Investment activity declining, industrial modernization stalling in Russia, FISU reports
This was reported by the Foreign Intelligence Service of Ukraine (FISU), according to Ukrinform.
By the end of 2025, Russia’s foreign trade showed further degradation amid unfavorable price conditions and continuing restrictions.
Key factors included a drop in global energy prices and the impact of oil production quotas under OPEC+ agreements, which directly hit the country’s main source of foreign exchange earnings.
The share of fuel and energy products in the export structure declined to 54.9% from 61.6% a year earlier, underscoring the weakening of the energy sector. An additional negative signal was a 10.3% drop in exports of food products and agricultural raw materials, indicating a loss of positions even in segments previously considered relatively resilient.
“The decline in imports was first of all due to an 8.7 % decrease in imports of investment goods – machinery, equipment, and vehicles. This directly indicates a slowdown in investment activity and a deterioration in the prospects for industrial modernization,” the intelligence service noted.
Against this backdrop, growth in imports of mass consumer goods, particularly food products (+14.2%) and chemical industry products (+2.6%), appears to be a forced compensation for internal imbalances rather than a sign of economic recovery.
China remains Russia’s largest trading partner, accounting for about 27% of exports and 45% of imports, in line with 2024 levels. At the same time, bilateral trade with China recorded a 7.6% decline in oil exports and an 11% drop in coal exports, further weakening Moscow’s position even in this key direction.

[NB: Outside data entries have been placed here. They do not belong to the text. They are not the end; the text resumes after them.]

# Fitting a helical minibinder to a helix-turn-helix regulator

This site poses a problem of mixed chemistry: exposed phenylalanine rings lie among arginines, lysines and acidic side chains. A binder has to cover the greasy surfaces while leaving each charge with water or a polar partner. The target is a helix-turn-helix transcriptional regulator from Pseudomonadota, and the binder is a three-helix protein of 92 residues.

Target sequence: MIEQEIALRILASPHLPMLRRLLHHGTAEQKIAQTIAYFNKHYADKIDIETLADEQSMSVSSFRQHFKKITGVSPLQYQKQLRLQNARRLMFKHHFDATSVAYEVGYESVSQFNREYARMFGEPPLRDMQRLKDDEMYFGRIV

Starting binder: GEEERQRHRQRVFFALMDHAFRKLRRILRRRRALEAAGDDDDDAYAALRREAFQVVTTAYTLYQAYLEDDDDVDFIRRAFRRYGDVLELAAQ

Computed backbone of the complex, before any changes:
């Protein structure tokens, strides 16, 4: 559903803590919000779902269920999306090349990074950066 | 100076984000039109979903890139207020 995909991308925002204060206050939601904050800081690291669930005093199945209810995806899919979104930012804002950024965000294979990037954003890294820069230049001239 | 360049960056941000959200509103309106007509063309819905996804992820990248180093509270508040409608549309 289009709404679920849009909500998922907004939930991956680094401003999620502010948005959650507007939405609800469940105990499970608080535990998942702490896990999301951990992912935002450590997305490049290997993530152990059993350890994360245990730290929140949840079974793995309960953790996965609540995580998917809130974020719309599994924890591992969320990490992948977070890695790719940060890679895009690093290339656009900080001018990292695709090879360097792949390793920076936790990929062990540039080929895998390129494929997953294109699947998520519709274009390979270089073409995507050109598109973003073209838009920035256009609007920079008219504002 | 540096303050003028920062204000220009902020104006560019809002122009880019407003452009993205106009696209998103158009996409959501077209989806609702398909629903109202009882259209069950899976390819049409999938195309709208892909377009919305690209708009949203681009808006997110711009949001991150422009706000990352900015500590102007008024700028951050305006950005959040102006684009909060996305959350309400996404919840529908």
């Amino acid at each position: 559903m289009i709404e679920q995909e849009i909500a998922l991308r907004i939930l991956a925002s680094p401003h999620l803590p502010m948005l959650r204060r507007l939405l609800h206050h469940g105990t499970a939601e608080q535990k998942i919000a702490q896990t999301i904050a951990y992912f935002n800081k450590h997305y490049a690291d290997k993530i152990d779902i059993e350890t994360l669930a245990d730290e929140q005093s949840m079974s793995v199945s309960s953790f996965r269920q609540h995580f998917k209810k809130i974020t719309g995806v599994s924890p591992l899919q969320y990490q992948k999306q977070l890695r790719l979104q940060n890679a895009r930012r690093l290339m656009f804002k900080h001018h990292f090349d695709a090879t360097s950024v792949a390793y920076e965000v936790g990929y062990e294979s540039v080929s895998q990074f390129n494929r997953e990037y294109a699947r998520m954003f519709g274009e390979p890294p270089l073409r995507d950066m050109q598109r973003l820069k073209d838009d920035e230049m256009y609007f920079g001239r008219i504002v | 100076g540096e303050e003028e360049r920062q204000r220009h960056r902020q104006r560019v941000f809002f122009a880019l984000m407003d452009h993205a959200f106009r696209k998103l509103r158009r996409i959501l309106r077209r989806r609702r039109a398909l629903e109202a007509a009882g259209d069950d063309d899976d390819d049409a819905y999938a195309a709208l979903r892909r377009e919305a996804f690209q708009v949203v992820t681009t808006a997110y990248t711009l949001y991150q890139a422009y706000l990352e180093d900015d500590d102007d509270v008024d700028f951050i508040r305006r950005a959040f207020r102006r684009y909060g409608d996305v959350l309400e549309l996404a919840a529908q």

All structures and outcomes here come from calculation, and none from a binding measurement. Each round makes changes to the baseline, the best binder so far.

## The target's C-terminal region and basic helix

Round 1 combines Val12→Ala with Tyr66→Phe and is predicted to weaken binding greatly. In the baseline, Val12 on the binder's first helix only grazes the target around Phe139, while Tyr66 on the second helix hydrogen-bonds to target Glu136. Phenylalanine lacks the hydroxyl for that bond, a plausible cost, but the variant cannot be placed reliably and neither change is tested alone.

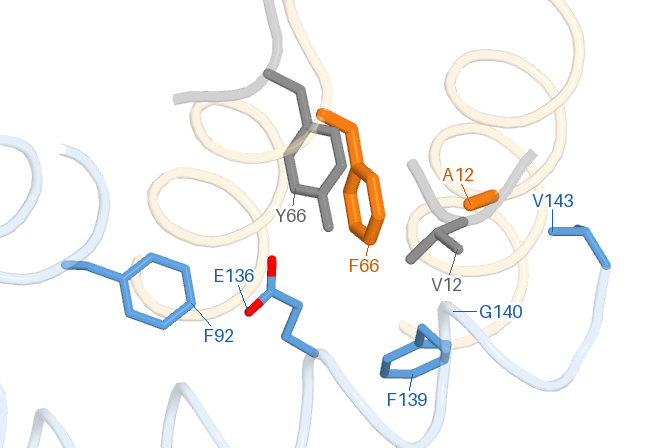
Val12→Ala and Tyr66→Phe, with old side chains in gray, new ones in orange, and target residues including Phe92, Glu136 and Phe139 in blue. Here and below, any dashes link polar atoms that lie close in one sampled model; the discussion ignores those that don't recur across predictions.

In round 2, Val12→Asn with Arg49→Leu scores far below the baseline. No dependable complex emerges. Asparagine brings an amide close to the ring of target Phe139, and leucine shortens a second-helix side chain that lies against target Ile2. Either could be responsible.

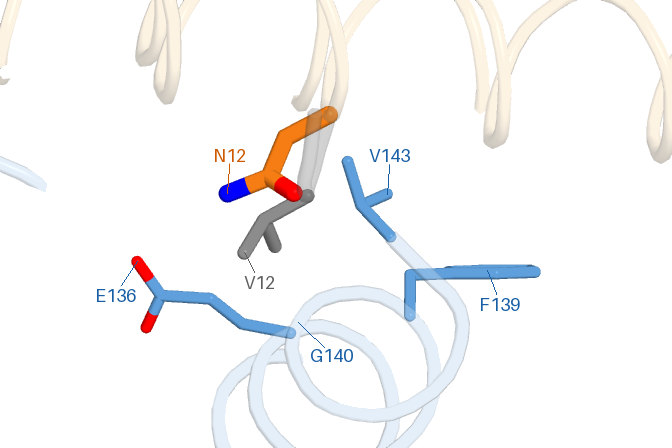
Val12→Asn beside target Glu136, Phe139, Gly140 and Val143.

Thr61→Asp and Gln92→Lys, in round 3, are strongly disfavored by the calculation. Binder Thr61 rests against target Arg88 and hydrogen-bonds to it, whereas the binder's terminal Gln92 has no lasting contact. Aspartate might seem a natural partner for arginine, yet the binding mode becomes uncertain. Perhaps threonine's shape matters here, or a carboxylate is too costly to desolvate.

According to intelligence officials, these indicators reflect a gradual and painful structural transformation of the Russian economy under pressure from Western sanctions.
A significant decline in oil and gas exports reduces foreign exchange earnings and increases the vulnerability of the federal budget to market fluctuations. The growth in exports of chemical products and metals is limited and temporary in nature and cannot compensate for the losses in the energy sector.
At the same time, the decline in imports of industrial equipment will hamper industrial renewal and delay economic recovery. Growing dependence on Beijing further reinforces an asymmetric foreign trade model, in which China increasingly serves not as a sales market but as Russia’s main supplier of industrial products.
As previously reported by Ukrinform, Russia’s economy is rapidly heading toward recession – a fact acknowledged even by analytical structures close to the Kremlin.